Если Алексей Евграфович был недоволен матерью или мной, он не кричал и не бранился, а переставал разговаривать с ней или со мной на день-два, а иногда и на неделю. Такое его молчание было мне всегда очень тяжело и неприятно, мать тоже страдала от этого. Проснувшись утром, он любил, когда я прибегала к нему в постель, дурачился со мной, заставлял рассказывать ему сказки или говорить стихи. Родителей своих я очень любила, считала, что мама у меня самая хорошая, а папа всех умней, что он все знает лучше, чем все другие папы. С ним я всегда чувствовала себя в полной безопасности, с ним я ничего не боялась, он все может, от всего спасет.
Елизавета Евграфовна иначе обращалась со своими сыновьями: она и кричала на них, и наказывала, редко их ласкала, иногда высмеивала, когда они болели, она не сидела около них. Это, конечно, можно было понять, учитывая ее занятость. Но я, конечно, сравнивала свою мать с теткой и больше всего боялась, что вдруг мои мама и папа умрут и меня отдадут тете Лизе!

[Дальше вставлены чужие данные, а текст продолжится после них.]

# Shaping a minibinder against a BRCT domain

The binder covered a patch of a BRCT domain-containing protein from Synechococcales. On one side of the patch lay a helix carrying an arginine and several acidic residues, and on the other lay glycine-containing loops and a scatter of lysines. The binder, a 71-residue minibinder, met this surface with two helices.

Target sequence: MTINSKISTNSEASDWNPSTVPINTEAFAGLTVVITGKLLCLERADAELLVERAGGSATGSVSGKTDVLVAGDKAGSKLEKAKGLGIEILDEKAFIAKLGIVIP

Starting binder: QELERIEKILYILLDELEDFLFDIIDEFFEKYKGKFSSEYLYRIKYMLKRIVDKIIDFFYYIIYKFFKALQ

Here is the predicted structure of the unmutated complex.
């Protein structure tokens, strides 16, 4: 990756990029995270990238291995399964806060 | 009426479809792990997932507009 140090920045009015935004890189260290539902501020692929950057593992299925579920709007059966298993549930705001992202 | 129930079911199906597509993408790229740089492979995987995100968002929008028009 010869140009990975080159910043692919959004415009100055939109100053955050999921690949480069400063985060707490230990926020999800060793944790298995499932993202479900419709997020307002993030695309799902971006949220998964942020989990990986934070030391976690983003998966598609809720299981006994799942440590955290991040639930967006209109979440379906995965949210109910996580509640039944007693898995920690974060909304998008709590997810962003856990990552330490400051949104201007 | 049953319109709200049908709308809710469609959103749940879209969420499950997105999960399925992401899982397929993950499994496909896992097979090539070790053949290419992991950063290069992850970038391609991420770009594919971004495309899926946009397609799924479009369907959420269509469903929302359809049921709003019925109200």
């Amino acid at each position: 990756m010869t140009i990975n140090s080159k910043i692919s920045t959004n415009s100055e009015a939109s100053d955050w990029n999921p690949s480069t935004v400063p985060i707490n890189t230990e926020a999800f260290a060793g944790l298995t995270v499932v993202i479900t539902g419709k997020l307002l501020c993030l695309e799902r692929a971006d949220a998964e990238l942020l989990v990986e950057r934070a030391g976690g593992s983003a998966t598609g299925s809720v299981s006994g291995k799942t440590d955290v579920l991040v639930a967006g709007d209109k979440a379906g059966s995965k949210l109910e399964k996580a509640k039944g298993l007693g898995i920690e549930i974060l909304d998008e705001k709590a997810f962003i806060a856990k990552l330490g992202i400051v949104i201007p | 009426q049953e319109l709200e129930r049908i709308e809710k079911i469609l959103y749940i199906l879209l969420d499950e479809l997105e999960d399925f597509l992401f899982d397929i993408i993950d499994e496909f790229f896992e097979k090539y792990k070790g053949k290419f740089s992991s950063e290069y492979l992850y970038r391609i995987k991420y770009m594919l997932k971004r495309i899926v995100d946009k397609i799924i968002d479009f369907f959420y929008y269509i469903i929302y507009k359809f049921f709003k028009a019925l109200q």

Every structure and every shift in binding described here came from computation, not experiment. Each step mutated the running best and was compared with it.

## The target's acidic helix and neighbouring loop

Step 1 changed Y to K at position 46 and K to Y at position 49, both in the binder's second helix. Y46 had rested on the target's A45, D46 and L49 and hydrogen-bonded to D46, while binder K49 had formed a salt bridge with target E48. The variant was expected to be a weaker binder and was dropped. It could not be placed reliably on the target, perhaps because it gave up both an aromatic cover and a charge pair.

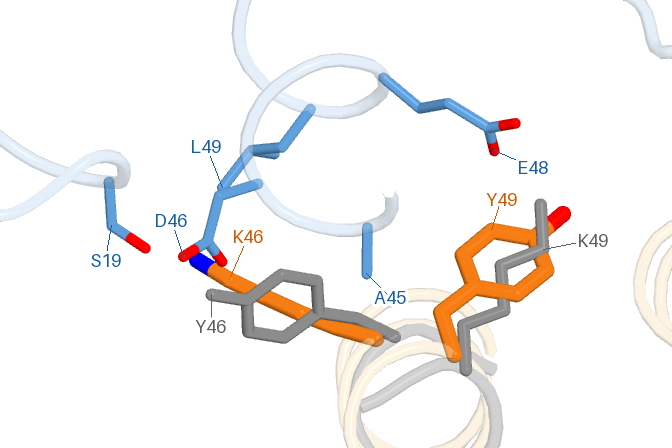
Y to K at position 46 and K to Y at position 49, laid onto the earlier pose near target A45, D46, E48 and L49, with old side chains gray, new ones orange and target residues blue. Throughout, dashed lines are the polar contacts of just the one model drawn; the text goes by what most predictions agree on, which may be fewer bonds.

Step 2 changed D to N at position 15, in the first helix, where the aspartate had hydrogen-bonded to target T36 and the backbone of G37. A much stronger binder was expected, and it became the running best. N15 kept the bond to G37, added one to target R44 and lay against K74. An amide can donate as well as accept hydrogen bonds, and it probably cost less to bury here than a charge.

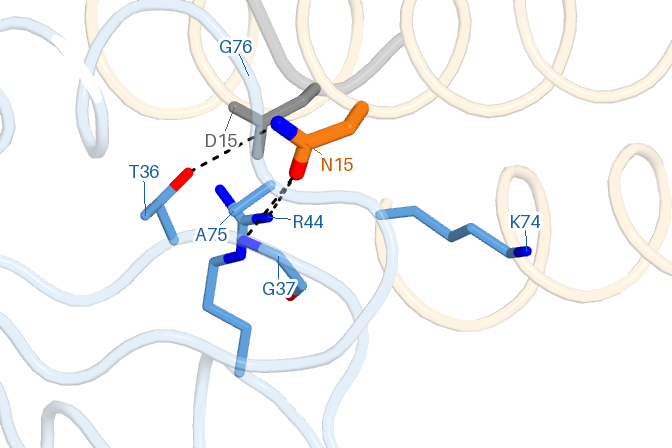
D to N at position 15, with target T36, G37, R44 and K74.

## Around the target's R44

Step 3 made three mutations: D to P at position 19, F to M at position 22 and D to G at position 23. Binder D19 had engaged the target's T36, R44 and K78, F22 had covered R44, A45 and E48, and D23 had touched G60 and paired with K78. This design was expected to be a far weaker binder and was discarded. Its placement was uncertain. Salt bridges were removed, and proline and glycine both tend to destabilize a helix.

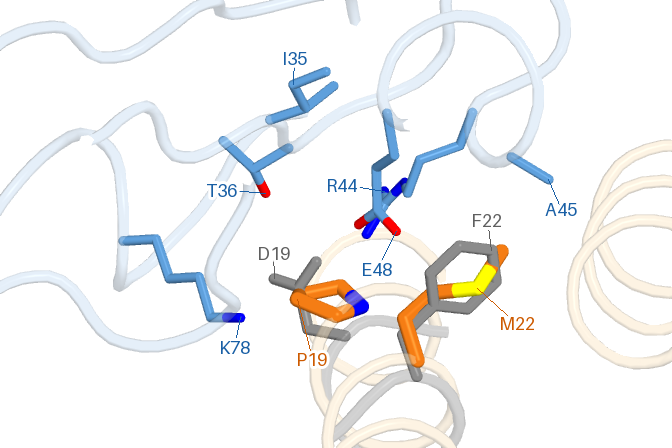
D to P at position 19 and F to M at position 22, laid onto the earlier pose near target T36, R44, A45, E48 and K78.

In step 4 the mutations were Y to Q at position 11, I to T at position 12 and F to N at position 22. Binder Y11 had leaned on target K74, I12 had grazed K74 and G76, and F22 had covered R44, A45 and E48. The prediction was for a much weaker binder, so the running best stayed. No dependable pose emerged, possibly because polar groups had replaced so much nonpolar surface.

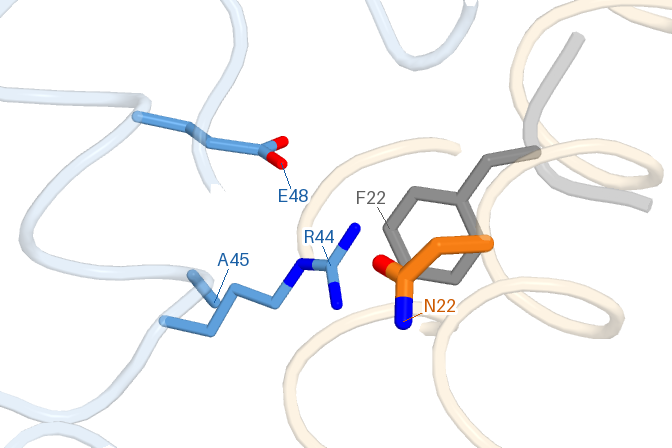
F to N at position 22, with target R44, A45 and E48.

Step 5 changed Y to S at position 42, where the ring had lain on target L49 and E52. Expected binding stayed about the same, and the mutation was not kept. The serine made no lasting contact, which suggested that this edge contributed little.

Зима близилась к концу, диссертация Алексея Евграфовича была написана и представлена к защите. Тридцати пяти лет Алексей Евграфович стал доктором. Научная работа его все ширилась, появлялись все новые ученики. Кроме Университета, он преподавал в 1891–1894 годах органическую химию в Михайловской артиллерийской академии и артиллерийском училище. В училище до него химия была в загоне, юнкера относились к ней спустя рукава. Когда же настало время экзаменов, Алексей Евграфович стал требовать от них настоящих знаний, а так как их не было, то он поставил двойки почти всему курсу. Юнкера подняли бунт: «Как, из-за какой-то органической химии получать двойки! Где это видано!» — и пошли с жалобой к директору. Директор был человек неглупый, он выслушал юнкеров, выслушал Алексея Евграфовича, понял, что последний совершенно прав и приказал всем в кратчайший срок ликвидировать двойки и впредь относиться к органической химии со всей серьезностью, так как для артиллериста эта наука является одной из важнейших. В следующие годы юнкера относились уже с подобающим уважением и к органической химии, и к самому Алексею Евграфовичу и двоек больше не получали. В Артиллерийской академии он приобрел учеников: Владимира Николаевича Ипатьева[113], Алексея Васильевича Сапожникова[114] и Николая Михайловича Витторфа[115], которые впоследствии все были профессорами, а Ипатьев — академиком.
Путь от Университета до Артиллерийского училища и Академии, находившихся на Выборгской стороне, был не близкий, я помню, что в дни лекций отец вставал в семь часов, пил чай и уезжал. Он не пропускал этих занятий, даже когда был болен. Помню, что он ездил однажды на лекции больной ангиной, мы с матерью узнали об этом, только когда он поправился. В те времена он вообще не любил говорить о том, что ему нездоровится, и продолжал работать, не обращая внимания на болезни. В молодости я вспомнила такое поведение Алексея Евграфовича, оно мне очень импонировало, и я в этом отношении всегда старалась ему подражать.